▸ Task goal: Word for word, restate the lines of the listing below from the line with "Early in helix" through the line with "## Trial 10: F12M+Y13V+F76L", and do not include the pictures.

╭──

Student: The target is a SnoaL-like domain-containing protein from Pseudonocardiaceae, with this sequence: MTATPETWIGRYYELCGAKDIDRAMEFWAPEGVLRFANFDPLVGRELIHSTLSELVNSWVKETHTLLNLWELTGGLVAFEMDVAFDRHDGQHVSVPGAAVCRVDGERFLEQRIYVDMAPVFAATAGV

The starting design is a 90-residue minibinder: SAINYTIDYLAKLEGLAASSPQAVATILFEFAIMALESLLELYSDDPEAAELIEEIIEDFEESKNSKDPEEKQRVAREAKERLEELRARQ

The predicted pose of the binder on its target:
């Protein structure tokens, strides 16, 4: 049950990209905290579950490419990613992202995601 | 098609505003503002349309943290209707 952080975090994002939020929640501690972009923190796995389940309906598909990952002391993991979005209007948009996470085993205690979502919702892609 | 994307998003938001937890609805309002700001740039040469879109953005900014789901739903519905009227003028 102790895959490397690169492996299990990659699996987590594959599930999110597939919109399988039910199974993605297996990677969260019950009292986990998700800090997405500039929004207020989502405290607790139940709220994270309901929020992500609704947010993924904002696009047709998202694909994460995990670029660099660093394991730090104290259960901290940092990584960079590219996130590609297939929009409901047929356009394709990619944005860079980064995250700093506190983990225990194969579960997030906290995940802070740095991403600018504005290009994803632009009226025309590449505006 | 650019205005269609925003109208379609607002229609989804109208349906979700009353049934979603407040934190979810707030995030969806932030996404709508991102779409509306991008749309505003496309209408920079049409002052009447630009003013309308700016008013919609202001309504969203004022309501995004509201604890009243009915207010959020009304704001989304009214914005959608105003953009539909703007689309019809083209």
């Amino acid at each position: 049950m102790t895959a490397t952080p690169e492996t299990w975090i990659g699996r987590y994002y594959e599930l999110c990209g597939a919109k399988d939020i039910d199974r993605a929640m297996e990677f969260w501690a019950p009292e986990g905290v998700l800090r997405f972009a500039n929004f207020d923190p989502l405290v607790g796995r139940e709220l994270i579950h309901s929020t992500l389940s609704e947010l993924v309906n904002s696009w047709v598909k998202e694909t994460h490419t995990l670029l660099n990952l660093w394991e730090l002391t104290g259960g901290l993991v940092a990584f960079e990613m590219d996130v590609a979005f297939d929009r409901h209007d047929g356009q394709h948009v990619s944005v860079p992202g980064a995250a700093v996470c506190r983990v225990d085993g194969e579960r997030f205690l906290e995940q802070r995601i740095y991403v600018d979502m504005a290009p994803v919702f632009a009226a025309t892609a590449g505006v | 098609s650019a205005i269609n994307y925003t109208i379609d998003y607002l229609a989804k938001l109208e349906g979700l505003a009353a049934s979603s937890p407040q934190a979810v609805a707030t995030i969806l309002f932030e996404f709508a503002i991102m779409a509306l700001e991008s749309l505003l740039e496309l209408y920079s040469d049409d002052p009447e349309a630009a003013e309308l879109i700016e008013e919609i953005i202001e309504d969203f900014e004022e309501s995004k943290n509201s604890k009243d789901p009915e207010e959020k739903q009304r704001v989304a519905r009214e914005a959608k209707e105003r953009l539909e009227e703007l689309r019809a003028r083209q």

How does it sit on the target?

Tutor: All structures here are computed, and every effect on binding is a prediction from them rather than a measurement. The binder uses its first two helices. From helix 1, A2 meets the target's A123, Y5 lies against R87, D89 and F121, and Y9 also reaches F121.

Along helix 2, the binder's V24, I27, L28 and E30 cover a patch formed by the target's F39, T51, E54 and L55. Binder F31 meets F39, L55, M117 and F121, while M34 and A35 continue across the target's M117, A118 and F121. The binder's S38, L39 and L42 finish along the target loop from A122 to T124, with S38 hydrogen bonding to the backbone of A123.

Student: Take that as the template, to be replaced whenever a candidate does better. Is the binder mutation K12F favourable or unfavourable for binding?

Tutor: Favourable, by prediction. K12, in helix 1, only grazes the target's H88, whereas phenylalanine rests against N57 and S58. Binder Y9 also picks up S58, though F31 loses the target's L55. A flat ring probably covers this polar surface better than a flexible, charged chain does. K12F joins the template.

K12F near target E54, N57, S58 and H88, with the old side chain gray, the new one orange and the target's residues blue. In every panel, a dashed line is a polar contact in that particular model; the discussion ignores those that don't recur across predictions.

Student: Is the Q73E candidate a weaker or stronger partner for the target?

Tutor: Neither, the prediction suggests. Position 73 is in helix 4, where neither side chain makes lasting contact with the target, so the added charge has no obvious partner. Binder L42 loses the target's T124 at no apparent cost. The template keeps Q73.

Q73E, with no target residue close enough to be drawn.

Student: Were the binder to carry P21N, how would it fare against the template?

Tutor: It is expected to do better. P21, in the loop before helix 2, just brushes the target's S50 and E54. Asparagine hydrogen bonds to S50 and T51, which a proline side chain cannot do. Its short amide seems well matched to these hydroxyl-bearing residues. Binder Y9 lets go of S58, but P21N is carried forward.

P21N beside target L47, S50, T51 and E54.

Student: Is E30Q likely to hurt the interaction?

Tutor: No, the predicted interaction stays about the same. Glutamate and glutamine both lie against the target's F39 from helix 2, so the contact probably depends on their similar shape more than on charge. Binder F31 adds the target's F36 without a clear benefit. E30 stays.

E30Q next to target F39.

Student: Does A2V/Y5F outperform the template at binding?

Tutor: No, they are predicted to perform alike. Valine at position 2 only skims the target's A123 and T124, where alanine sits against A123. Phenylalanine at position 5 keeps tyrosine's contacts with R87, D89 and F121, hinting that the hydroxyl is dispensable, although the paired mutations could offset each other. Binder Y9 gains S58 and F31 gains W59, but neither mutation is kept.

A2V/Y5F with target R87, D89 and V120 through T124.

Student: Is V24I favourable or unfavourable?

╰──
╭──

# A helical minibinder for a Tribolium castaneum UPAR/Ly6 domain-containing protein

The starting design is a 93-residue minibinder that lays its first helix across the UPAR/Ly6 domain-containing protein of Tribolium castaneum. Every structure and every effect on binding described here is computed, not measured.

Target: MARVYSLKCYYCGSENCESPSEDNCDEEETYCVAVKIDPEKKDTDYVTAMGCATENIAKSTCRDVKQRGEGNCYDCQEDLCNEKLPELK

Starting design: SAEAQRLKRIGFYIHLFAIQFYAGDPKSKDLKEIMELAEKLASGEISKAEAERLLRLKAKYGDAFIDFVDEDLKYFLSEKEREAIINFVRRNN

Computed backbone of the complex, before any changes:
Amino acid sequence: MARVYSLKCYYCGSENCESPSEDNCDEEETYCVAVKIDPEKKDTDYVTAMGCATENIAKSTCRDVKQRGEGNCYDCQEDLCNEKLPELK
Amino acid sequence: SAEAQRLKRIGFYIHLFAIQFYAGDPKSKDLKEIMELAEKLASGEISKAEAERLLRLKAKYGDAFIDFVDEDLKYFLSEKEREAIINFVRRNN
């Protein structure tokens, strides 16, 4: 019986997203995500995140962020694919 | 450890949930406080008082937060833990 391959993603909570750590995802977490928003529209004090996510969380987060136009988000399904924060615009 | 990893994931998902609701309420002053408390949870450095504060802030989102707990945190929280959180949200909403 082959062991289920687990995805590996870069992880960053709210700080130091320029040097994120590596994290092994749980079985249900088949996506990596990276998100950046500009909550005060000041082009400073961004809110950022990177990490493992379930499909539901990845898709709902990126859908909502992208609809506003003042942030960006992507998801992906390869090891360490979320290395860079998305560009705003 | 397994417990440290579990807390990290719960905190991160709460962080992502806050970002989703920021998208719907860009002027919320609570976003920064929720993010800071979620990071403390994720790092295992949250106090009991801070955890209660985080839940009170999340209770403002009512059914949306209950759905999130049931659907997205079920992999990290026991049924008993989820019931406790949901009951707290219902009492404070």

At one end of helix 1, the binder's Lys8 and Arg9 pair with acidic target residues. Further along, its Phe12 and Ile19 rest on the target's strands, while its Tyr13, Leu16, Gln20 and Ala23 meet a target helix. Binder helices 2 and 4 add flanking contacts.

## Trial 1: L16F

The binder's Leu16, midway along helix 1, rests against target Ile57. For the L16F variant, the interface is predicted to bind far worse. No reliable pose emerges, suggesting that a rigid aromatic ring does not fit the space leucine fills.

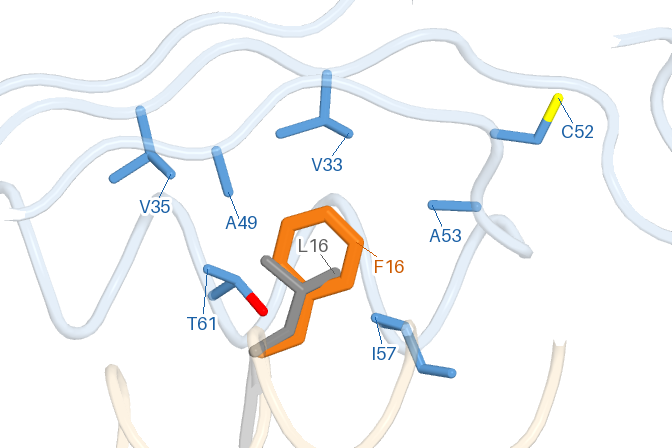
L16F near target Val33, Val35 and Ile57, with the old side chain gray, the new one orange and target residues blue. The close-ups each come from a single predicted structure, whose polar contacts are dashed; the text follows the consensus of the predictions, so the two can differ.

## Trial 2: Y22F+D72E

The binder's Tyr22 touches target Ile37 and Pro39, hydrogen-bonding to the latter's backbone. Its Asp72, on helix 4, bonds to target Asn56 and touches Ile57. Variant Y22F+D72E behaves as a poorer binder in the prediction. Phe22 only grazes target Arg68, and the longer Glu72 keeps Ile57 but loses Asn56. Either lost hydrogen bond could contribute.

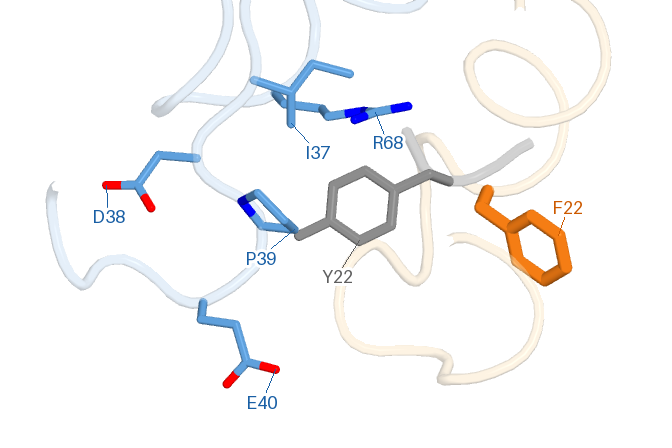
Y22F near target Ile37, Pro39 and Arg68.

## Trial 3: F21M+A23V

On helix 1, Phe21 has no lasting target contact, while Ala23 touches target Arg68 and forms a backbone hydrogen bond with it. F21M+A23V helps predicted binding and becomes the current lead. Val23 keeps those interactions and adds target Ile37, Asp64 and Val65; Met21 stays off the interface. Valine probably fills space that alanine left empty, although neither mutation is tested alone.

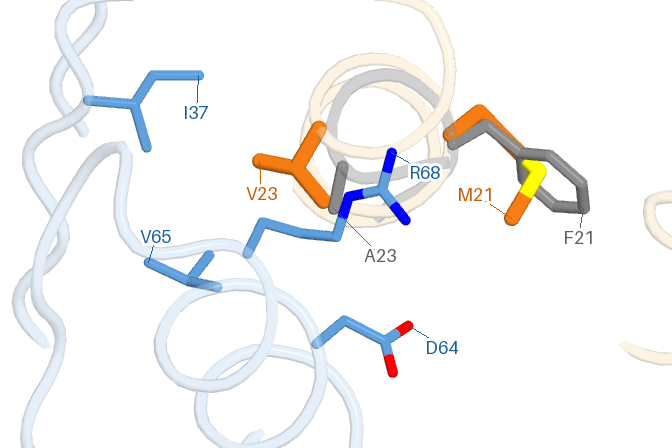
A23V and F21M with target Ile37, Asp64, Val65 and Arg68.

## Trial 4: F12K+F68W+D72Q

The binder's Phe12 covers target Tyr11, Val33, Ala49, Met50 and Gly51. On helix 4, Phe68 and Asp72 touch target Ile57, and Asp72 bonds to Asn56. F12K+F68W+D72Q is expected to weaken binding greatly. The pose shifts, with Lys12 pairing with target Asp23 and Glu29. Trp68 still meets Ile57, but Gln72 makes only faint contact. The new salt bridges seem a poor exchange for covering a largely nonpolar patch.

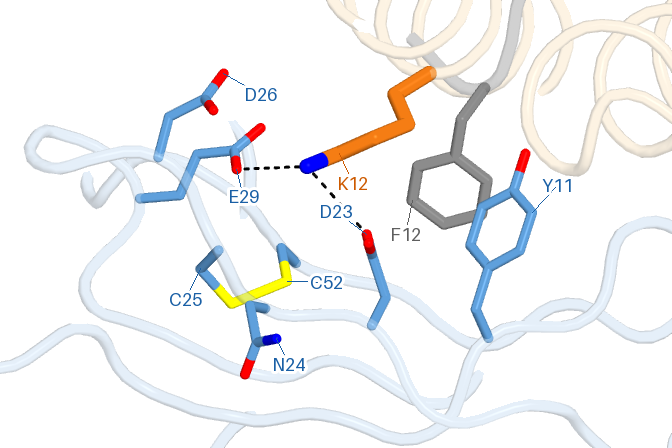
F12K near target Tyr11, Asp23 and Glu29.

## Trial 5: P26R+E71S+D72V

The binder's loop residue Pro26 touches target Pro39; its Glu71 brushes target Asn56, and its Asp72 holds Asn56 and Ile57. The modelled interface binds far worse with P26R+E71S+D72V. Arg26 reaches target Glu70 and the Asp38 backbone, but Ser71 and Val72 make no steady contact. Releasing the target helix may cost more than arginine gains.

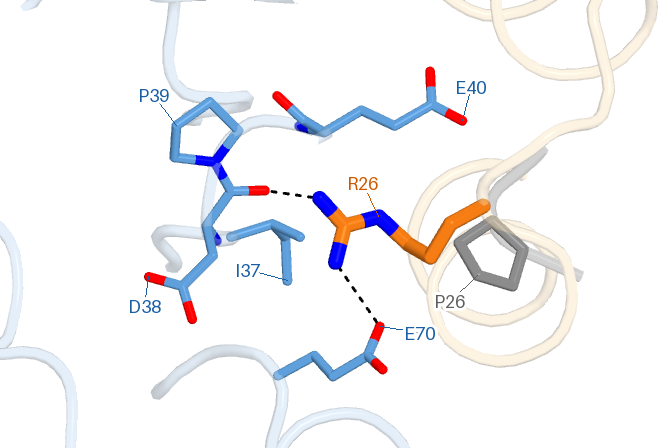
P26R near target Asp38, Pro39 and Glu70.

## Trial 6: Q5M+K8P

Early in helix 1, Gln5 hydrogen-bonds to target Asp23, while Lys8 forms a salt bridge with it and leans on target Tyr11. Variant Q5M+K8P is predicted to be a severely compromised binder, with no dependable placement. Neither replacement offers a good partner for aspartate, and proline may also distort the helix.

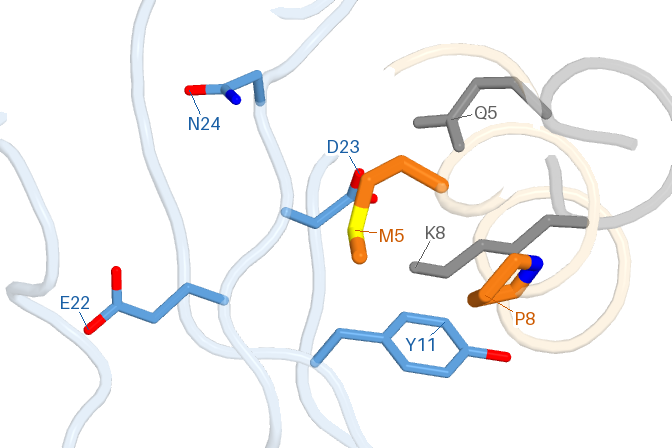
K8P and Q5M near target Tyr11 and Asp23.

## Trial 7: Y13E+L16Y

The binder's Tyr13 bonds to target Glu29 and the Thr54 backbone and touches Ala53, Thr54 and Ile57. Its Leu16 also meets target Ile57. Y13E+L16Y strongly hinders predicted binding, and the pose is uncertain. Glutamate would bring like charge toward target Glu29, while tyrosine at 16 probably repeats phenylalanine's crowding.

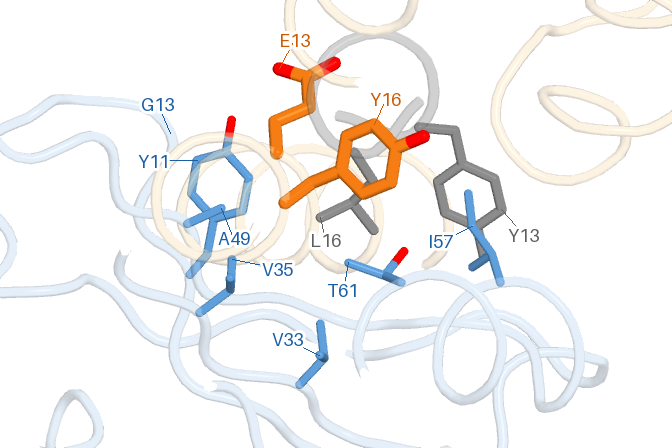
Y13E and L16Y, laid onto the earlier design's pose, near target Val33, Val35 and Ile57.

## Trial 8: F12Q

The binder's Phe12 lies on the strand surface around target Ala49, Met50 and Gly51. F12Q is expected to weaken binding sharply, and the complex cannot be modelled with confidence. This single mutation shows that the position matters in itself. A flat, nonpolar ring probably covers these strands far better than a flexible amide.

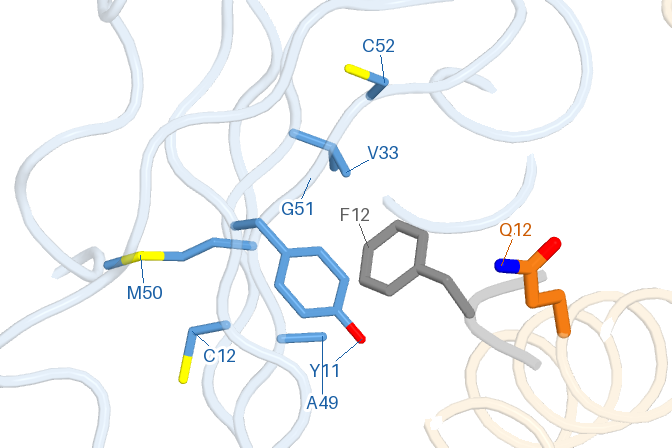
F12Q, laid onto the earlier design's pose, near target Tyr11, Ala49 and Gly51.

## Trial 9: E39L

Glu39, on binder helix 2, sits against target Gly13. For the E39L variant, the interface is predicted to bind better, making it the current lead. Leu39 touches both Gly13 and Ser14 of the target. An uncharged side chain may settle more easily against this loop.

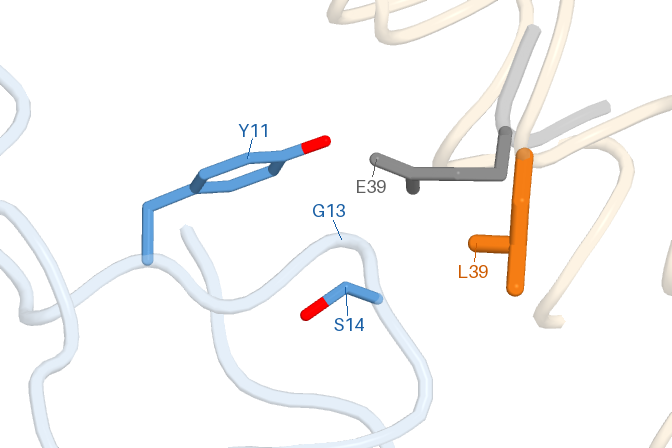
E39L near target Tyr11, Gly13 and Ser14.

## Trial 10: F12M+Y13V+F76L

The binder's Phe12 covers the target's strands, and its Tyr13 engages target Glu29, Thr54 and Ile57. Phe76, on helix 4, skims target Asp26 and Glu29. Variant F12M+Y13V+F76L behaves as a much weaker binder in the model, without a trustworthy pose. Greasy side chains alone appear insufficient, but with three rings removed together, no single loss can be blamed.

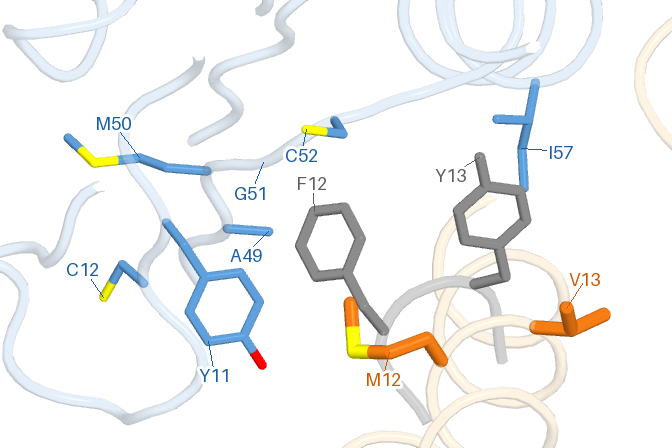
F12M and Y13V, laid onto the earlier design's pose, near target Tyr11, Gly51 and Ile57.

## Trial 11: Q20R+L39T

╰──

▸ Solved problem:
Early in helix 1, Gln5 hydrogen-bonds to target Asp23, while Lys8 forms a salt bridge with it and leans on target Tyr11. Variant Q5M+K8P is predicted to be a severely compromised binder, with no dependable placement. Neither replacement offers a good partner for aspartate, and proline may also distort the helix.

K8P and Q5M near target Tyr11 and Asp23.

## Trial 7: Y13E+L16Y

The binder's Tyr13 bonds to target Glu29 and the Thr54 backbone and touches Ala53, Thr54 and Ile57. Its Leu16 also meets target Ile57. Y13E+L16Y strongly hinders predicted binding, and the pose is uncertain. Glutamate would bring like charge toward target Glu29, while tyrosine at 16 probably repeats phenylalanine's crowding.

Y13E and L16Y, laid onto the earlier design's pose, near target Val33, Val35 and Ile57.

## Trial 8: F12Q

The binder's Phe12 lies on the strand surface around target Ala49, Met50 and Gly51. F12Q is expected to weaken binding sharply, and the complex cannot be modelled with confidence. This single mutation shows that the position matters in itself. A flat, nonpolar ring probably covers these strands far better than a flexible amide.

F12Q, laid onto the earlier design's pose, near target Tyr11, Ala49 and Gly51.

## Trial 9: E39L

Glu39, on binder helix 2, sits against target Gly13. For the E39L variant, the interface is predicted to bind better, making it the current lead. Leu39 touches both Gly13 and Ser14 of the target. An uncharged side chain may settle more easily against this loop.

E39L near target Tyr11, Gly13 and Ser14.

## Trial 10: F12M+Y13V+F76L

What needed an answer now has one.